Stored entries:
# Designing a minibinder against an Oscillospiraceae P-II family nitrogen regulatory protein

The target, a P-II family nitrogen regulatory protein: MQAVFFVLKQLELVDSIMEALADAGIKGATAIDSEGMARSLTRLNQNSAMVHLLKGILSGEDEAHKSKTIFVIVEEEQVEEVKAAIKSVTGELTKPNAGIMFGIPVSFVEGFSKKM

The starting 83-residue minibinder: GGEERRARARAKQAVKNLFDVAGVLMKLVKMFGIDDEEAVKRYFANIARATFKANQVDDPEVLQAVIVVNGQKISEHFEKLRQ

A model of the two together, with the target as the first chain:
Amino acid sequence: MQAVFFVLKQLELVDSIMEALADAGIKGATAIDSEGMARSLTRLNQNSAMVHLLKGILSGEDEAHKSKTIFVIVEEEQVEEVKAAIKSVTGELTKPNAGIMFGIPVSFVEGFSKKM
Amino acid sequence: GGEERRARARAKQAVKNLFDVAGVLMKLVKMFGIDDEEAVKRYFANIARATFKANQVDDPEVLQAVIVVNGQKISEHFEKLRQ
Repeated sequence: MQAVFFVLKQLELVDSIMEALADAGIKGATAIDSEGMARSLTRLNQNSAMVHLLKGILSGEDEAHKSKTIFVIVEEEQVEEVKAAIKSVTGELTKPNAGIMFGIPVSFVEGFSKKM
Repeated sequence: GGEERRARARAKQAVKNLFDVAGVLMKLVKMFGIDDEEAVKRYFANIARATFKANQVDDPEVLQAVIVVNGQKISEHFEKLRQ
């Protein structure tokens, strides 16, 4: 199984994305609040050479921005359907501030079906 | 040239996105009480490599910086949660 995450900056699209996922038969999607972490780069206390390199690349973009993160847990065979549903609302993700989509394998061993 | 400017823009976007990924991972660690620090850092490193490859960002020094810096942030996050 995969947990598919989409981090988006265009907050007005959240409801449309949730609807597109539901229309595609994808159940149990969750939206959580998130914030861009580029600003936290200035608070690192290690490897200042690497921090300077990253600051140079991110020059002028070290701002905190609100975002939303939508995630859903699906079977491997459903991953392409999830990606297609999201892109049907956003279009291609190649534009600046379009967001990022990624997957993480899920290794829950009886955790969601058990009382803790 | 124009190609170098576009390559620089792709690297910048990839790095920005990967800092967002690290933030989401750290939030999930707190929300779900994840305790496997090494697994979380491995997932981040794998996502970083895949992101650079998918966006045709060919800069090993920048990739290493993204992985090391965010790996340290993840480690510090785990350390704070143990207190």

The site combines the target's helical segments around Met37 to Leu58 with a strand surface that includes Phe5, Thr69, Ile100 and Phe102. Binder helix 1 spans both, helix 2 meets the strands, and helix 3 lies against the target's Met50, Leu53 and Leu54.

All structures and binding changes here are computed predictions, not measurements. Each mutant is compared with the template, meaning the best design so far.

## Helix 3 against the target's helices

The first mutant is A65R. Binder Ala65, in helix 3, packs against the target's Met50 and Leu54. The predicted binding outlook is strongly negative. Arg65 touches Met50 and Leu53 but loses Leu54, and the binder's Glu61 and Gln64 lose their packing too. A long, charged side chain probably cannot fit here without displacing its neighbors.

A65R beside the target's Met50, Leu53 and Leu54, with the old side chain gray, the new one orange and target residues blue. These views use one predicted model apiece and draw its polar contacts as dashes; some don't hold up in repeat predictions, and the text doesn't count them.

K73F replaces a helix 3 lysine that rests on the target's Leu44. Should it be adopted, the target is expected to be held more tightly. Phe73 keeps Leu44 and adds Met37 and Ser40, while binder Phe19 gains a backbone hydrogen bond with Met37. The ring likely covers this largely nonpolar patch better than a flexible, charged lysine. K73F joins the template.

--

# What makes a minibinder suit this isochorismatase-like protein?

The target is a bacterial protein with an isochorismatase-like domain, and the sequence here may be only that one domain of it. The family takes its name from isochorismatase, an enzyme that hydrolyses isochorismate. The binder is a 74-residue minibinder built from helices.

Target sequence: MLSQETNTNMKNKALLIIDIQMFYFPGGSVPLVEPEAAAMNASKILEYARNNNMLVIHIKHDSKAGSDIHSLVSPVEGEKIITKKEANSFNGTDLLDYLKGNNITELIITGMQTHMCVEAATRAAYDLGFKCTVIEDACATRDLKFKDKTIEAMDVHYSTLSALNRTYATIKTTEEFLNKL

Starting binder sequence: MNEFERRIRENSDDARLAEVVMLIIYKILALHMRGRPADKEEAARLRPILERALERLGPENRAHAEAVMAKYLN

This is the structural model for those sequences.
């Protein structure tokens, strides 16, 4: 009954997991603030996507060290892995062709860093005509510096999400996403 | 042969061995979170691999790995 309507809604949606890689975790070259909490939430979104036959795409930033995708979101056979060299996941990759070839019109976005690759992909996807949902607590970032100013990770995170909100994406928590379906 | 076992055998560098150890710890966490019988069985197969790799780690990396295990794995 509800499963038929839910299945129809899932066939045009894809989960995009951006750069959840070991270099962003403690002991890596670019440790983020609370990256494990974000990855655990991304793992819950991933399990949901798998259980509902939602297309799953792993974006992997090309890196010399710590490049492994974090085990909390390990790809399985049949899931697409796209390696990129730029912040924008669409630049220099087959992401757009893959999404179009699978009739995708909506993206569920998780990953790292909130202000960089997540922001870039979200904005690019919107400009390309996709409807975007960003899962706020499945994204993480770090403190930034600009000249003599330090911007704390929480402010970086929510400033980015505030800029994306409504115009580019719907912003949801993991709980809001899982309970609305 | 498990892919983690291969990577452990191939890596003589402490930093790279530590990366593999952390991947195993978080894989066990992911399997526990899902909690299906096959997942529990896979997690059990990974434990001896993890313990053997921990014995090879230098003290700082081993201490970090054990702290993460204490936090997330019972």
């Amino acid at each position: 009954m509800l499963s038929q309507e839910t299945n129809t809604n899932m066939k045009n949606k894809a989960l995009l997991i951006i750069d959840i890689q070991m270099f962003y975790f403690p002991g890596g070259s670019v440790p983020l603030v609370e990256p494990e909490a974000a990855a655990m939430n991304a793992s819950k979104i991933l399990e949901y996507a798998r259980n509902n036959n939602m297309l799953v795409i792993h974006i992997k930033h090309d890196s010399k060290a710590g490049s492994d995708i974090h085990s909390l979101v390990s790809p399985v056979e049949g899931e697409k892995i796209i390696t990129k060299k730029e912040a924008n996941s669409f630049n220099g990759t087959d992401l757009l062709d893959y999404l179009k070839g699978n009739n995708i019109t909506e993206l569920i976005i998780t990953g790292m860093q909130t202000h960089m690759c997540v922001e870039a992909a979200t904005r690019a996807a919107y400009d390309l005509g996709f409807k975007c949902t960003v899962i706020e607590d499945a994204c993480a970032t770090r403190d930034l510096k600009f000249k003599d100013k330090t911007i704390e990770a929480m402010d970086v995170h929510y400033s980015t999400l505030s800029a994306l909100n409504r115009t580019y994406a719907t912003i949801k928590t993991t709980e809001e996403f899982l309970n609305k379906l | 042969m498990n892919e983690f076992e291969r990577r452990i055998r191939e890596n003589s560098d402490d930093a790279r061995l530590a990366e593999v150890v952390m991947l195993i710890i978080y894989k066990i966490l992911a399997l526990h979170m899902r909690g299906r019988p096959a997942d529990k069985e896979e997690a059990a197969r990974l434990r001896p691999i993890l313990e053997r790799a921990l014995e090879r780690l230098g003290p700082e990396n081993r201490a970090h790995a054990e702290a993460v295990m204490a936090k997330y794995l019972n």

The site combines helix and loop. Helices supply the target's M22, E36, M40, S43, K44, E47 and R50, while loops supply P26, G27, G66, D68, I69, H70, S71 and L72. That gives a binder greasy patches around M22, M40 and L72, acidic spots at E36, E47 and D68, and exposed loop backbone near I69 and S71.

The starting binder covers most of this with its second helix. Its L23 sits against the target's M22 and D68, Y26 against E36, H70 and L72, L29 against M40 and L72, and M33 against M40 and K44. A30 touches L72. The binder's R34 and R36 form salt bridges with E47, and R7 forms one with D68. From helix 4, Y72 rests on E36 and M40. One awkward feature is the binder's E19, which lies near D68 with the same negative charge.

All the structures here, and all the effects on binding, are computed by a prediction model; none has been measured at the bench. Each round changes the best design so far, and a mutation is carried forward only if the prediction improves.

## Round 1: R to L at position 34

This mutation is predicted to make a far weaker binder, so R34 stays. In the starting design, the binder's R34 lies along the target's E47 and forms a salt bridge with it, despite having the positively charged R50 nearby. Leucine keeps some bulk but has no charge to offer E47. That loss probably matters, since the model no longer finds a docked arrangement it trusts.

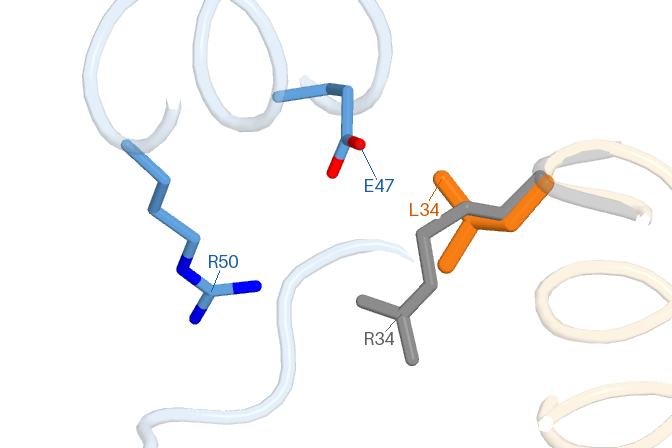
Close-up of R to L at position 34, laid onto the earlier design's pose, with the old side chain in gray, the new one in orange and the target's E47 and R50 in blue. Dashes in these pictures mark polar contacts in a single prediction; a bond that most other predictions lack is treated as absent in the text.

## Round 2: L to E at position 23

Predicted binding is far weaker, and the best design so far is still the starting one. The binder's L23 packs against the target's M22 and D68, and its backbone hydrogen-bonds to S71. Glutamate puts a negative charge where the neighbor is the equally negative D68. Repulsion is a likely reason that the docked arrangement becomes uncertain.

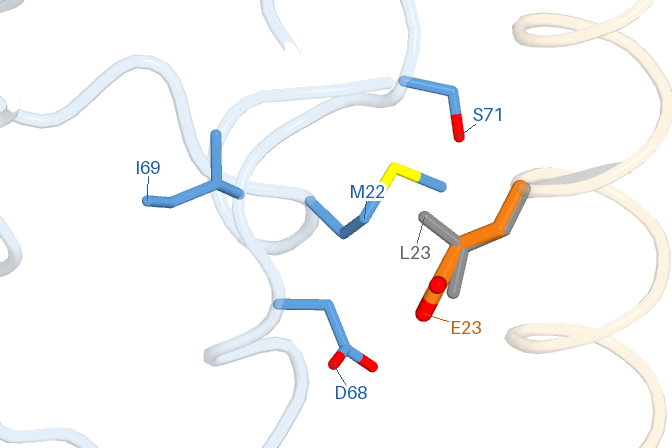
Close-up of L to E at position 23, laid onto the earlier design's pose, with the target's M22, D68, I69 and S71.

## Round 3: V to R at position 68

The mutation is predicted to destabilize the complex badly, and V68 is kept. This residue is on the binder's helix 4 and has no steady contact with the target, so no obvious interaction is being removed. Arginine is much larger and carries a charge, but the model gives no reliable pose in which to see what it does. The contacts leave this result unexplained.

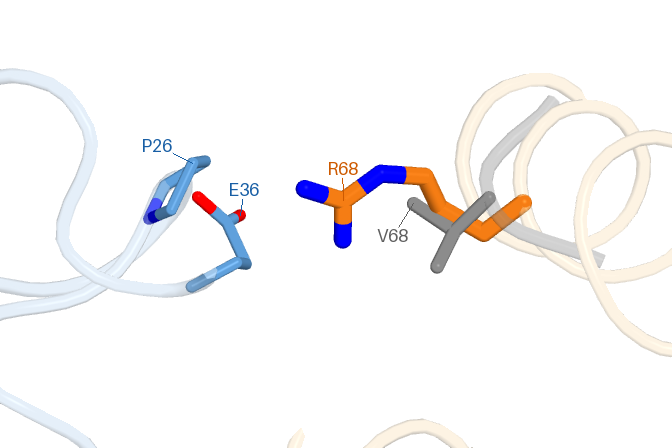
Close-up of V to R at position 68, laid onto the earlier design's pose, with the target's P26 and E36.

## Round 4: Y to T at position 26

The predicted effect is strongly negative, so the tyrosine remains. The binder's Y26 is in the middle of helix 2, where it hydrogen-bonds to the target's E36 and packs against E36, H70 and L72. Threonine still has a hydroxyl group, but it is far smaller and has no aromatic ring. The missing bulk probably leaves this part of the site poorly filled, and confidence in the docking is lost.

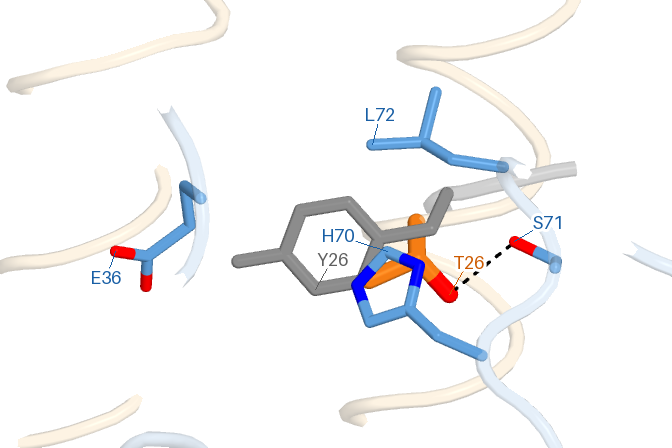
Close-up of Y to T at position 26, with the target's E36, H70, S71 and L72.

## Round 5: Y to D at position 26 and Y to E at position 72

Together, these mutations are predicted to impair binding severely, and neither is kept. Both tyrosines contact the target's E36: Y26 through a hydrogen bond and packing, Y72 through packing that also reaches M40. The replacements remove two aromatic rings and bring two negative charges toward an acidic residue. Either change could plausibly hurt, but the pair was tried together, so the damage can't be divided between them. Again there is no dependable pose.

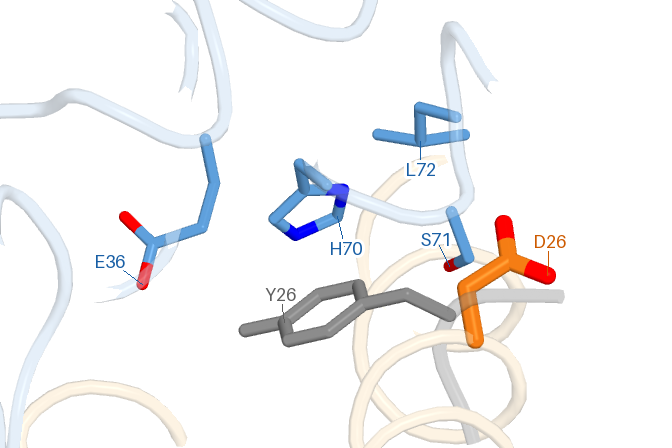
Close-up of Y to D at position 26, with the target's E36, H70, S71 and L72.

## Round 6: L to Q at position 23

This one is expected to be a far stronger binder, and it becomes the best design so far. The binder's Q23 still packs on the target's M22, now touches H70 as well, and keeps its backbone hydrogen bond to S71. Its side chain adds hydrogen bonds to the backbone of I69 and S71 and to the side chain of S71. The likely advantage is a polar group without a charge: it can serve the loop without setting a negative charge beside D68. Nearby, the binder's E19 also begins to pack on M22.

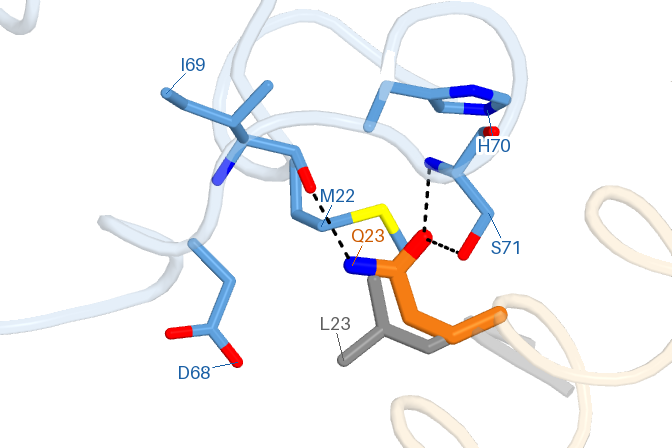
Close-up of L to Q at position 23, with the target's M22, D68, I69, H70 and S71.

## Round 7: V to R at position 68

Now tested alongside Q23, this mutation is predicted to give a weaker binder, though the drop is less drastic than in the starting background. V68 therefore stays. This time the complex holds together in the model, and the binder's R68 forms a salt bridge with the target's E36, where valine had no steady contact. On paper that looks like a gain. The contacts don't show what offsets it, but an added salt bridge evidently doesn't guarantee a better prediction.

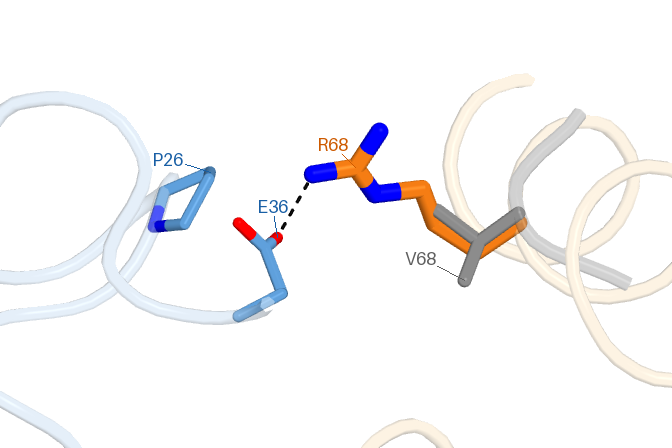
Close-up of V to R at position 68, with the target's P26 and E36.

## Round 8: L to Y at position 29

* [ACTION ITEM]: State how many lines in the records above contain the word "GGEERRARARAKQAVKNLFDVAGVLMKLVKMFGIDDEEAVKRYFANIARATFKANQVDDPEVLQAVIVVNGQKISEHFEKLRQ". Give nothing but the number.

* [RESPONSE TO THIS TASK]: 3